Another important component of the studentship was bioinformatics – the science of analysing genome sequences and large amounts of biological data. “This was another reason why I chose this project in particular,” explains Ambrozy, “because I felt it had a really strong bioinformatics side to it. And this is something that I could potentially see myself going into in the future. I saw this as an opportunity to do some actual bioinformatics and it’s been great. I’ve been using some programs, including Geneious.”
Ambrozy’s enthusiasm for the studentship project is clear as he explains further: “If I had to choose one concept that I really liked from doing the studentship, it is the presence of supernumerary or accessory chromosomes. They are essentially chromosomes that are present alongside core chromosomes in a cell. They’re not really important for the survival of the organism but they’re important for the production of certain toxins and for other advantageous proteins. I thought that was really cool, the fact that these chromosomes can potentially be not just inherited vertically, they can actually be moved between different cells at the same time, so you have one colony in one location and one colony in another location and they can potentially transmit these accessory chromosomes between one another. That was the coolest part of the studentship. The primers we designed for our diagnostics were all done on genes within these accessory chromosomes. That’s why they were so important to the whole project.”

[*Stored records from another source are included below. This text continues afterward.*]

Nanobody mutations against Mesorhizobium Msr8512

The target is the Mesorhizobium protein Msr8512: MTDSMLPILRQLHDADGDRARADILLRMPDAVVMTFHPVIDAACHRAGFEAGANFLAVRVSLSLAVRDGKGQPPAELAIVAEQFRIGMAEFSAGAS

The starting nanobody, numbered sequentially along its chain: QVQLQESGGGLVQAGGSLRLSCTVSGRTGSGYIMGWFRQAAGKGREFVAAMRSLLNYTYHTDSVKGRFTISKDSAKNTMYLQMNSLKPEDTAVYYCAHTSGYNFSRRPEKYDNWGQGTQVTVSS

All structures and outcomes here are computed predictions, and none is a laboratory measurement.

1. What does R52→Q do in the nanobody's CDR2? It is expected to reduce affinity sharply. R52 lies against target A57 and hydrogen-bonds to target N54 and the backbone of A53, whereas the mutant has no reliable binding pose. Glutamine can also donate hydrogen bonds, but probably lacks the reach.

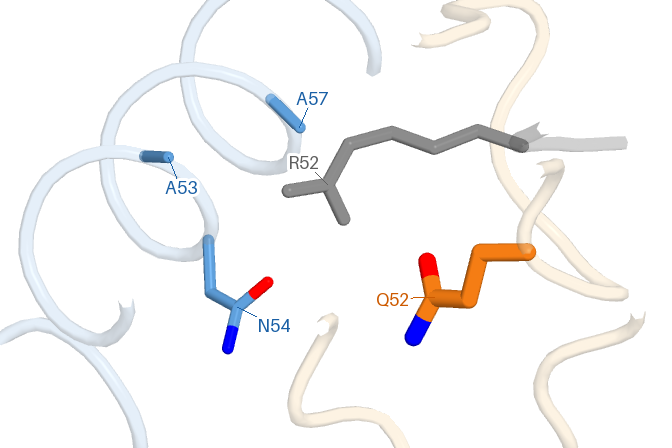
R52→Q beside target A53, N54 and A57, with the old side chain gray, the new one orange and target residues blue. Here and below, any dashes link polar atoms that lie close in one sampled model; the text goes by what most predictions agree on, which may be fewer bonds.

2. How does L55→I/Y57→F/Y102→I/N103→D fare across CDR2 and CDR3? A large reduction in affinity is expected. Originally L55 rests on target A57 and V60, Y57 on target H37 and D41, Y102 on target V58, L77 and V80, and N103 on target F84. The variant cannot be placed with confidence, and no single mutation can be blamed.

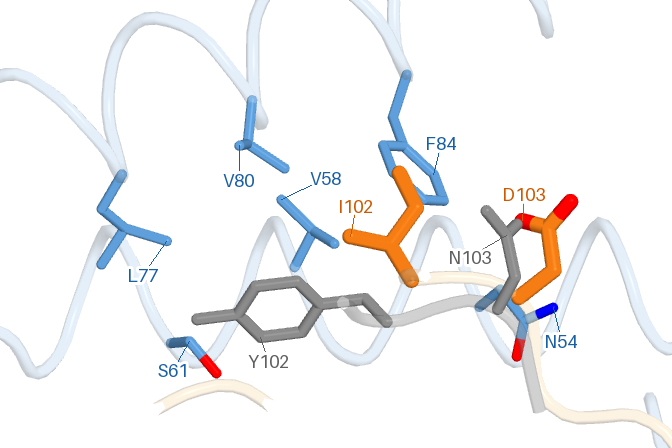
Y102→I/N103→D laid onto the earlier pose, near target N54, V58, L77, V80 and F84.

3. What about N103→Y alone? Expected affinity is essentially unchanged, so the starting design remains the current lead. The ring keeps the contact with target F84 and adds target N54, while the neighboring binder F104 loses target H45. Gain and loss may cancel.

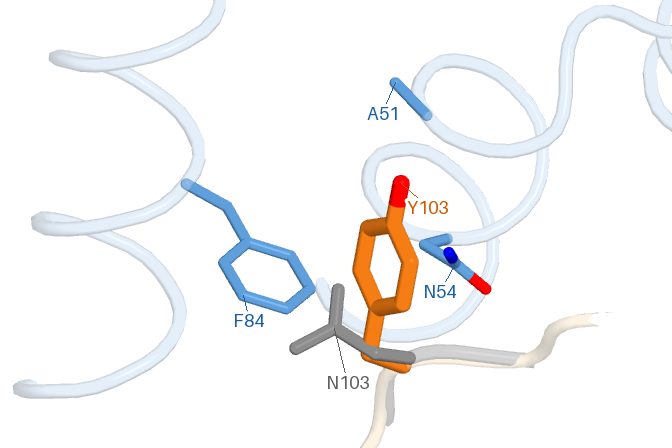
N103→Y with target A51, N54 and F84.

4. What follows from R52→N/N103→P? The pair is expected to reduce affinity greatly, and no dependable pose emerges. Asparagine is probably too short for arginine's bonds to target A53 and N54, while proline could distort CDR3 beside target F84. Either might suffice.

As Ambrozy goes into the fourth year of his integrated Master’s, he finds the experience of the studentship, working alongside Dr Armitage, has opened up other new ideas: “Originally, I was planning to finish uni after my Master’s but I’m not sure, I’m kind of starting considering going further…maybe going for a PhD. But that is something that I will decide at the end of this year. I’m not sure yet if it’s right for me at this point. But it’s definitely made me consider it much more.”
The studentship has also cemented Ambrozy’s relationship with bioinformatics, as he concludes: “I’m not sure if plants are going to be the focus of it, but I know that I definitely want to go into bioinformatics. I feel like this is going to be the future of biology. I feel like you can do many more things, a much bigger workload with bioinformatics, so I guess it’s reassured me that I want to go into bioinformatics.”

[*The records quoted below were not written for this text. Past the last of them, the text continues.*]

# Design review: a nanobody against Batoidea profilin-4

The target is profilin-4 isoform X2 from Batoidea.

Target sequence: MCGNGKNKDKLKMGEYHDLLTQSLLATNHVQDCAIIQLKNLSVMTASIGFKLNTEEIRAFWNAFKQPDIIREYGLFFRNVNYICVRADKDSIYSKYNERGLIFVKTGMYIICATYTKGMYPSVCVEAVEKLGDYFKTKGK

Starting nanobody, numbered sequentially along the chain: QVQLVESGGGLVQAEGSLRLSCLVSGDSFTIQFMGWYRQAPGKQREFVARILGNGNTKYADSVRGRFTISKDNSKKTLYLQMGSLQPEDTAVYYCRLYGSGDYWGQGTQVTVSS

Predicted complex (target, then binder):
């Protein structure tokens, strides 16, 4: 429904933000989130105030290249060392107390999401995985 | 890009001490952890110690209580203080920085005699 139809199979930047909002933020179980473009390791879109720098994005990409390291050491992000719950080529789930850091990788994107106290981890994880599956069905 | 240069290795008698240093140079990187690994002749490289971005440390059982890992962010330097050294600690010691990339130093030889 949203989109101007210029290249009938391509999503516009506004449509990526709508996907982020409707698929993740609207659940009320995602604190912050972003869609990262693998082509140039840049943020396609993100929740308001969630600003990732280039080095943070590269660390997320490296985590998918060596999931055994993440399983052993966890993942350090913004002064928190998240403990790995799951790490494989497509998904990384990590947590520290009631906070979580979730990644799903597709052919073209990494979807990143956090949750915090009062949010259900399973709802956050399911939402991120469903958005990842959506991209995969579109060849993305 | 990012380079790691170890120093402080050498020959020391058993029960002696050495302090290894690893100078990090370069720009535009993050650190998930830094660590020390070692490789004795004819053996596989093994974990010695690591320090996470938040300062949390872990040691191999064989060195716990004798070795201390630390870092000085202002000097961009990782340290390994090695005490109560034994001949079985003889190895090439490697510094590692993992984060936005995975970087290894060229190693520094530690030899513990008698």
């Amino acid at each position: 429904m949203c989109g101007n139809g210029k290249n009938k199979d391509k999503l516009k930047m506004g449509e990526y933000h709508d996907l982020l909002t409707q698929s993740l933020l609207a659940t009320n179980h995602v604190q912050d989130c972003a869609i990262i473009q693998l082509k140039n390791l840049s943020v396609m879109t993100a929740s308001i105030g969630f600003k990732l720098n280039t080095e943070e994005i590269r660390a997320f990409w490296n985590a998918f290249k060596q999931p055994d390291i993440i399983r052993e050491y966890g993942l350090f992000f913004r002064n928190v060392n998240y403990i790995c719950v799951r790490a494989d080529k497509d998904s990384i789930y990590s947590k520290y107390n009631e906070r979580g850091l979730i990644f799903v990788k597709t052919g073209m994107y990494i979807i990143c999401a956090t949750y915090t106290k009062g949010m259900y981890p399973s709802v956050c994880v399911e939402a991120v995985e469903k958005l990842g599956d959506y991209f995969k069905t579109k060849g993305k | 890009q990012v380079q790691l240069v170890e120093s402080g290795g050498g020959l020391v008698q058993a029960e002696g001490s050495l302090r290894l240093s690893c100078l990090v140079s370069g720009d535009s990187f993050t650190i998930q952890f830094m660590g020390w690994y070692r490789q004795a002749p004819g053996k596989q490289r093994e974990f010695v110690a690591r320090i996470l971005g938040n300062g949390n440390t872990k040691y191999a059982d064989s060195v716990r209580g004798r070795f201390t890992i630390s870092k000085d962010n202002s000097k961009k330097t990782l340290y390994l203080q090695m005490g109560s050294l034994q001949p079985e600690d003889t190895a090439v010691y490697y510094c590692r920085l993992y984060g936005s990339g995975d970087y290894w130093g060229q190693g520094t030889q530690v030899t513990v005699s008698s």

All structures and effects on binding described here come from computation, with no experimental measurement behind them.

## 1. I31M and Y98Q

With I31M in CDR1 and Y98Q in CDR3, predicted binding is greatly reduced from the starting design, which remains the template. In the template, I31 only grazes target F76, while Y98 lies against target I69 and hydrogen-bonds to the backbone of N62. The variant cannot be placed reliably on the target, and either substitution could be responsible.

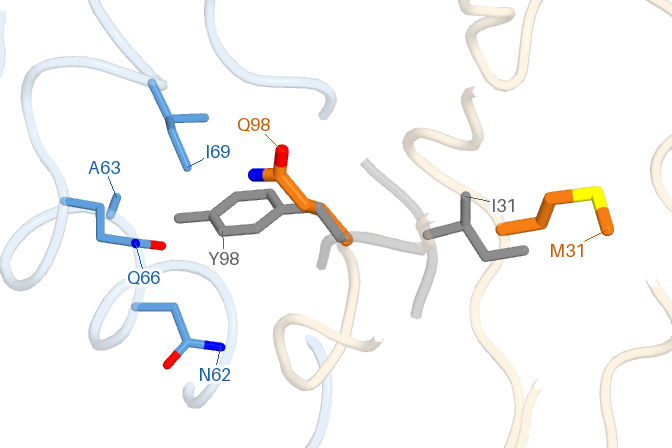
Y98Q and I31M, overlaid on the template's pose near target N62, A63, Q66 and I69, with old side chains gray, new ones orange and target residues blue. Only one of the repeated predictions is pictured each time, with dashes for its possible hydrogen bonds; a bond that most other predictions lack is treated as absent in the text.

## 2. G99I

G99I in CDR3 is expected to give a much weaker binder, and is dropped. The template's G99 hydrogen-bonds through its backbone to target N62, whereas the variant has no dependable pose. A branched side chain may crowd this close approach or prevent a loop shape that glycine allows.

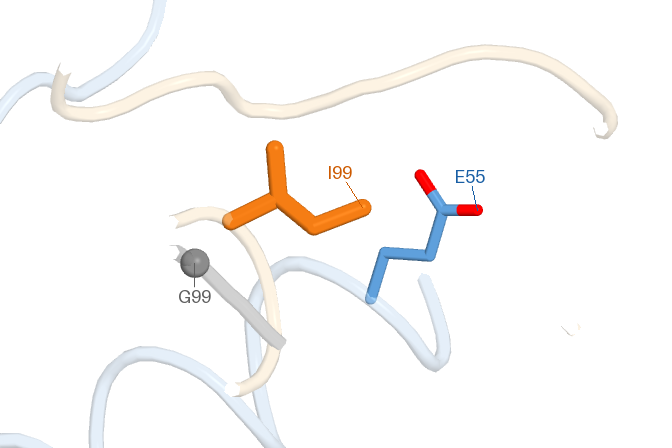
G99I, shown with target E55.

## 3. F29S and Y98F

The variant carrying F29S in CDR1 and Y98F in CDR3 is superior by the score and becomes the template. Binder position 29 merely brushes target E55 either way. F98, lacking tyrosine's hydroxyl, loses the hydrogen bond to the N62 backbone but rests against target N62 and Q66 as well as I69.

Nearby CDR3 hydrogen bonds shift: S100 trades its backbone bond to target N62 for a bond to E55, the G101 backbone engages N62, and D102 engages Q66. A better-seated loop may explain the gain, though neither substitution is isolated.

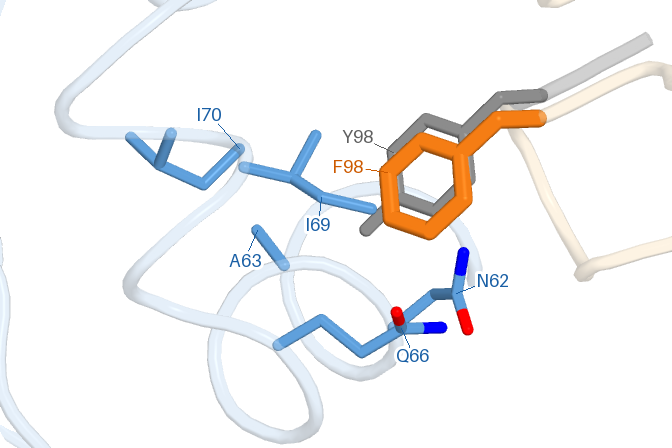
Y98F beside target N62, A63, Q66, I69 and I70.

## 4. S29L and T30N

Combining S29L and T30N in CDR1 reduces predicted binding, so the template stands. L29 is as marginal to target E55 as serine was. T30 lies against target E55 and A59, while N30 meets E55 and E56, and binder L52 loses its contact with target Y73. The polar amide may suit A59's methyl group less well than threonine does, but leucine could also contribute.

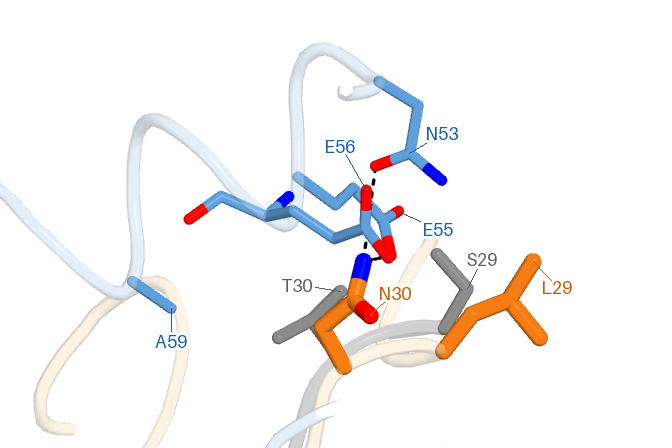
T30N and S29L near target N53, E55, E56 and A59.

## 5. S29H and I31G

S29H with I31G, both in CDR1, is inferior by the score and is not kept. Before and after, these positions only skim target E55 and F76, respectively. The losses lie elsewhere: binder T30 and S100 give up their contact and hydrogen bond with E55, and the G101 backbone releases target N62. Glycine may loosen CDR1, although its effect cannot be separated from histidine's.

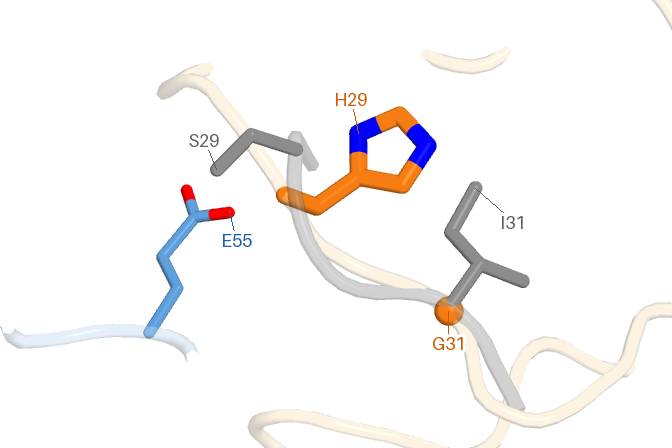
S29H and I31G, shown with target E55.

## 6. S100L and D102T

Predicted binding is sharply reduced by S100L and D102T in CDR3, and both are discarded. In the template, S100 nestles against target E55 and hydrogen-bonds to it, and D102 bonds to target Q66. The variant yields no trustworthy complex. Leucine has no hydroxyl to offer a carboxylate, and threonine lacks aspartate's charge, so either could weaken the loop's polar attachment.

Dr Armitage encourages any 2nd/3rd year undergraduate students to keep their eyes open for similar placements in the future, advising them to get in touch with researchers in fields that interest them and see what is available.

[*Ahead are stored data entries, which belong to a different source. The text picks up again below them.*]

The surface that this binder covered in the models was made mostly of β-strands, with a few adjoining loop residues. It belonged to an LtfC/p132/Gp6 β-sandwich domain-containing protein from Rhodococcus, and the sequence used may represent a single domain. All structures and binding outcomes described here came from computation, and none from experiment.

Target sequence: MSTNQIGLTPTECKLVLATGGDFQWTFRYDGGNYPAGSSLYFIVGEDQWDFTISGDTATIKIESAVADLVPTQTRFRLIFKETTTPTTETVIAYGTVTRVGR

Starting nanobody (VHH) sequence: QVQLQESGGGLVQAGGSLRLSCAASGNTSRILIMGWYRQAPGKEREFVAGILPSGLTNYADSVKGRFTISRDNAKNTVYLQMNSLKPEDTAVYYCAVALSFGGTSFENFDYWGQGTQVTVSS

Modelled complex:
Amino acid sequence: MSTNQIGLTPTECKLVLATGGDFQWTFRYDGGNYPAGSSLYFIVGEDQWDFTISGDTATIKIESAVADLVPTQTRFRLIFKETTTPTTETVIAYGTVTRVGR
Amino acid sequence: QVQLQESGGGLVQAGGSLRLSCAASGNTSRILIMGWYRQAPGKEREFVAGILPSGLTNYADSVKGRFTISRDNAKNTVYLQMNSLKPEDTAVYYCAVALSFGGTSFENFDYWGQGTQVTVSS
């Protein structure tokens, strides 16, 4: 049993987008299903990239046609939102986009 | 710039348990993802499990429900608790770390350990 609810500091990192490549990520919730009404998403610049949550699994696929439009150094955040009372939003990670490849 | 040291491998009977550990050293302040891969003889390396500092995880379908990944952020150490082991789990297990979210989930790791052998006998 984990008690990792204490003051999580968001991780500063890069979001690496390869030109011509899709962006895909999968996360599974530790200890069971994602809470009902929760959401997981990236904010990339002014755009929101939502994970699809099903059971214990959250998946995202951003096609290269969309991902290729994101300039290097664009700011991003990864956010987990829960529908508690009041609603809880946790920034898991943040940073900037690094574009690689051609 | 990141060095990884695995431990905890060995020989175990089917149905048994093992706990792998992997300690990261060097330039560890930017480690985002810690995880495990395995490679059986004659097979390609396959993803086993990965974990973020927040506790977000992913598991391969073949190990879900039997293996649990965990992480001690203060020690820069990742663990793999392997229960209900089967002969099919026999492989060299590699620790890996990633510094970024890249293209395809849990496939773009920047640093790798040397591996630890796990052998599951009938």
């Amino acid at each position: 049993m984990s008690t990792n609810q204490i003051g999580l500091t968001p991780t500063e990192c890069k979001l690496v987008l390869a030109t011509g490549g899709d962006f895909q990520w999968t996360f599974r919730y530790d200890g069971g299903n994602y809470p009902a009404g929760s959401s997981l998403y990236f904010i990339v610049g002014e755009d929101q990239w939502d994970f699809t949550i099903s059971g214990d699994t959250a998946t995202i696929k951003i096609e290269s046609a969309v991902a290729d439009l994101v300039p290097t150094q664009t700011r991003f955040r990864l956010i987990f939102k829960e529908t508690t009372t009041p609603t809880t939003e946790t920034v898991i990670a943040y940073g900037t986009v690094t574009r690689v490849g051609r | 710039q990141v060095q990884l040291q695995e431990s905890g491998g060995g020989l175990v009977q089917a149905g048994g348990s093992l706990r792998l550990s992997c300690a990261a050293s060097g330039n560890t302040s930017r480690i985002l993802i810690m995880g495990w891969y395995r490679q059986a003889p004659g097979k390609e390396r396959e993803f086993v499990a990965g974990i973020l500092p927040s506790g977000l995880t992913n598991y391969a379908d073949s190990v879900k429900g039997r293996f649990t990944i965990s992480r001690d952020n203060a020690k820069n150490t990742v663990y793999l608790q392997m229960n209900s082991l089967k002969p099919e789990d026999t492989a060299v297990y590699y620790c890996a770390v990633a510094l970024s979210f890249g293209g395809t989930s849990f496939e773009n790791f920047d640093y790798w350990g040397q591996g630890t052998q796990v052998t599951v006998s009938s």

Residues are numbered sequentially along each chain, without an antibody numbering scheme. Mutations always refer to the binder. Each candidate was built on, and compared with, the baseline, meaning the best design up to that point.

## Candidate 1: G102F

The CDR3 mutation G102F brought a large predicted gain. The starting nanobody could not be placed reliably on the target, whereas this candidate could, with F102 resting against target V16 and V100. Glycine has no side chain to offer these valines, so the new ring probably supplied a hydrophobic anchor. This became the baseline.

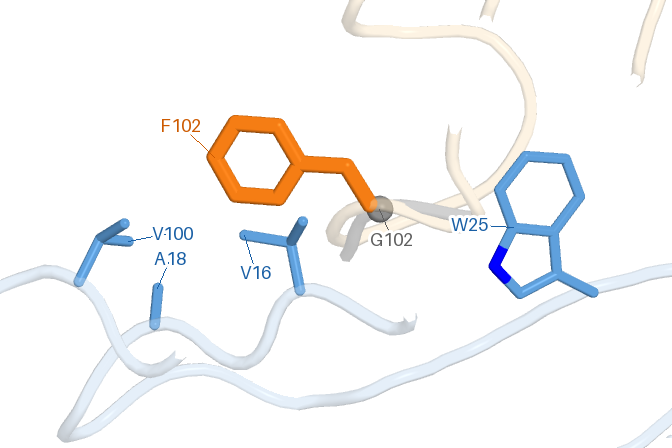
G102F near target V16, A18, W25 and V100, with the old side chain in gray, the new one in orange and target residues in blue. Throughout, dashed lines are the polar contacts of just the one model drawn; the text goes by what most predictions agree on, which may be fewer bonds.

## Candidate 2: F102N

Plant Health Undergraduate Studentships aim to:
- Address skills and capacity challenges in plant health science by providing attractive opportunities for research experience to suitable undergraduates, offering them the opportunity to undertake supervised research with leading research groups.
- Facilitate training of undergraduates in research practice.
- Encourage research proposals and generate research outcomes in areas relevant to Defra’s plant health priorities.
- Build networks of research groups, emerging scientists and employers with a focus on plant health.